The unemployment rate didn’t fall in June because more people were hired. The rate fell solely because the number of people who had become dispirited and stopped looking for work far exceeded the number who found jobs.
The percentage of Americans in the workforce — defined as those who either have a job or are actively seeking one — dropped to 62.6 percent, a 38-year low, from 62.9 percent. (The figure was 66 percent when the recession began in 2007.) Fewer job holders typically means weaker growth for the economy. The growth of the labor force slowed to just 0.3 percent in 2014, compared with 1.1 percent in 2007.
“It is highly unlikely that we are going to see our (workforce) participation rate move anywhere near where it was in 2007,” O’Keefe says.
This marks a striking reversal. The share of Americans in the workforce had been steadily climbing through early 2000, and a big reason was that more women began working. But that influx plateaued in the late 1990s and has drifted downward since.
— The retirement of the vast baby boom generation.
The aging population is restraining the growth of the workforce. The pace of retirements accelerated in 2008, when the oldest boomers turned 62, when workers can start claiming some Social Security benefits. Economists estimate that retirements account for about half the decline in the share of Americans in the workforce since 2000.
From that perspective, the nation as a whole is beginning to resemble retirement havens such as Florida. Just 59.3 percent of Floridians are in the workforce.
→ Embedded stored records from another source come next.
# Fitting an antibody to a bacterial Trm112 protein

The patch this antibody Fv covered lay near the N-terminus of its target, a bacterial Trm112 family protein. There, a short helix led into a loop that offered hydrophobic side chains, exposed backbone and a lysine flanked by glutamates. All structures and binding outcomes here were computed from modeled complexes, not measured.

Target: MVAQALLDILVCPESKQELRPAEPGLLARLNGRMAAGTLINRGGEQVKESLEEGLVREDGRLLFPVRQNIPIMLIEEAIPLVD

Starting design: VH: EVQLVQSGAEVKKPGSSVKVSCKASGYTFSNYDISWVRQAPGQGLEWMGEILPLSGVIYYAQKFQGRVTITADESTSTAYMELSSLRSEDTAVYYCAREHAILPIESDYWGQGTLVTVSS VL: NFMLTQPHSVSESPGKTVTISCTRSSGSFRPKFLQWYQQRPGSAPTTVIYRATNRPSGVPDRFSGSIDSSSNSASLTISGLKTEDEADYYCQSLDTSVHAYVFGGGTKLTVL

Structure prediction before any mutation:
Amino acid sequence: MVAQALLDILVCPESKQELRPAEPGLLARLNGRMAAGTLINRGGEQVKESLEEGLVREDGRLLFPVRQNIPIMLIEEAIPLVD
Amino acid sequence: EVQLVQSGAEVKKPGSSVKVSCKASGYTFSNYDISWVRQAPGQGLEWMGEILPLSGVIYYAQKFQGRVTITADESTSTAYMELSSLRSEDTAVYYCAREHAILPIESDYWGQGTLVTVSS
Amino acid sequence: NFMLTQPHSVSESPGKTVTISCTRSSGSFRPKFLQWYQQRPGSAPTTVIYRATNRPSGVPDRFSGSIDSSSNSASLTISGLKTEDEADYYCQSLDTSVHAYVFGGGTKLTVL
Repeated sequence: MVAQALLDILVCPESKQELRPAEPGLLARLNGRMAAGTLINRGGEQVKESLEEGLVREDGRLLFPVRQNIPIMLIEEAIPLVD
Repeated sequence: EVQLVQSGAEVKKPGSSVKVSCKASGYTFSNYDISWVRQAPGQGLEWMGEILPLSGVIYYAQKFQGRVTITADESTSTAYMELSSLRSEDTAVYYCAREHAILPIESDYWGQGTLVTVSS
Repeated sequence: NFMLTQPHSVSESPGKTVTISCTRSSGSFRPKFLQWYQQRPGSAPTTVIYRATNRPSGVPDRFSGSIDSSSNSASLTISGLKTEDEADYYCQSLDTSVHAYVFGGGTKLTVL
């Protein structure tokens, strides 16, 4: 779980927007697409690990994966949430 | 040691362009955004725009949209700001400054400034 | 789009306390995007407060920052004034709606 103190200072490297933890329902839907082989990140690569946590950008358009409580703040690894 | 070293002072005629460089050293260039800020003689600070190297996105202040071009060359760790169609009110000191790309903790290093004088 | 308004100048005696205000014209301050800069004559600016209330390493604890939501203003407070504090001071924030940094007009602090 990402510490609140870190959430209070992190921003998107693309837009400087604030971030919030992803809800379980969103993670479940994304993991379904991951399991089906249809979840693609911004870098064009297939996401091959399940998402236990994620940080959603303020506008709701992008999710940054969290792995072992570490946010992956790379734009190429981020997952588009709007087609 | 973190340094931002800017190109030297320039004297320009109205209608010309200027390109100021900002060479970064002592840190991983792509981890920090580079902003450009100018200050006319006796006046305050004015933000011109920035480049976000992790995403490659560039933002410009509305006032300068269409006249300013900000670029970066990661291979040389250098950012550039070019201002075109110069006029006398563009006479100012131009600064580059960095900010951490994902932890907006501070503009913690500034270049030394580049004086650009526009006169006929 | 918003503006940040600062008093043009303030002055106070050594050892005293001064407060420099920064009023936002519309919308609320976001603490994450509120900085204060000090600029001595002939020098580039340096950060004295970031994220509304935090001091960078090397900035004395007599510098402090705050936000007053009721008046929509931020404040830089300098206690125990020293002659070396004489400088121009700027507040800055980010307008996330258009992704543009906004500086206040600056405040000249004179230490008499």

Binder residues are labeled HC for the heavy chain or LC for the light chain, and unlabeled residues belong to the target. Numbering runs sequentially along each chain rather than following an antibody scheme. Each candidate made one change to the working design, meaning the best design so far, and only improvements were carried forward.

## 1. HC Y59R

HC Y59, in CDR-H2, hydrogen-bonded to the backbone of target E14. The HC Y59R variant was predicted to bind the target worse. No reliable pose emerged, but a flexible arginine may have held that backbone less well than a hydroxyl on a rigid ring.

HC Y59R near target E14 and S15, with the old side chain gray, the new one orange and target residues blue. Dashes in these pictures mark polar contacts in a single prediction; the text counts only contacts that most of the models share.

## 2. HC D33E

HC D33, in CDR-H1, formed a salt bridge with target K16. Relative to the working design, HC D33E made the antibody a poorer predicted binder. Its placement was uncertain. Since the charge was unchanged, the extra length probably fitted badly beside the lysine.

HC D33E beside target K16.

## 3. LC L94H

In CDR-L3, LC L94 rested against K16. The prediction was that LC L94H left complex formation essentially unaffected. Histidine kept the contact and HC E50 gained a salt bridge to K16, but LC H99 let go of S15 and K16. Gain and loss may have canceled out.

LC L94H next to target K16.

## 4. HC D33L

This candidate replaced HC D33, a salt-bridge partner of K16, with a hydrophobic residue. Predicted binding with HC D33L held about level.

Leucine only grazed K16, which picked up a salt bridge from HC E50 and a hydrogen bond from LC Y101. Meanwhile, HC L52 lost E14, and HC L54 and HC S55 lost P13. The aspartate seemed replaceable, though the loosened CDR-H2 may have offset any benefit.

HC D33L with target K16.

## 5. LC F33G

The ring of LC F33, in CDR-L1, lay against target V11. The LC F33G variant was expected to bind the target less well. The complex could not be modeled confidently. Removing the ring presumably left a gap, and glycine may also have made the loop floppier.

— Younger workers are starting their careers later.
Employers are demanding college degrees and even postgraduate degrees for a higher proportion of jobs. Mindful of this trend, teens and young people in their 20’s are still reading textbooks when previous generations were punching time clocks.
The recession “basically told everybody that they need an education to get better jobs,” says John Silvia, chief economist at Wells Fargo. “So how would young people respond? They stayed in school.”
Fewer than 39 percent of 18- and 19-year-olds are employed, down from 56 percent in 2000. For people ages 20 to 24, the proportion has fallen to 64 percent from 72 percent.
— The number of part-timers who would prefer full-time work remains high.
About 6.5 million workers are working part time but want full-time jobs, up from 4.6 million before the recession began. This is partly a reflection of tepid economic growth. But economists also point to long-term factors: Industries such as hotels and restaurants that hire many part-timers are driving an increasing share of job growth, researchers at the Federal Reserve Bank of San Francisco have found.
As more young adults put off working, some employers are turning to older workers to fill part-time jobs. Older workers are more likely to want full-time work, raising the level of so-called involuntary part-time employment.
Many economists also point to the Obama administration’s health care reforms for increasing part-time employment. The law requires companies with more than 100 employees to provide health insurance to those who work more than 30 hours.
Michael Feroli, an economist at JPMorgan Chase, says this could account for as much as one-third of the increase in part-time jobs.
— Weak pay growth.
The average hourly U.S. wage was flat in June at $24.95 and has risen just 2 percent over the past year. The stagnant June figure dispelled hopes that strong job growth in May heralded a trend of steadily rising incomes.
In theory, steady hiring is supposed to reduce the number of qualified workers who are still seeking jobs. And a tight supply of workers tends to force wages up.
Yet a host of factors have complicated that theory. U.S. workers are competing against lower-paid foreigners. And automation has threatened everyone from assembly line workers to executive secretaries.
Still, economists at Goldman Sachs forecast that average hourly pay will grow at an annual pace of about 3.5 percent by the end of 2016. That is a healthy pace. But it will have taken much longer to reach than in previous recoveries.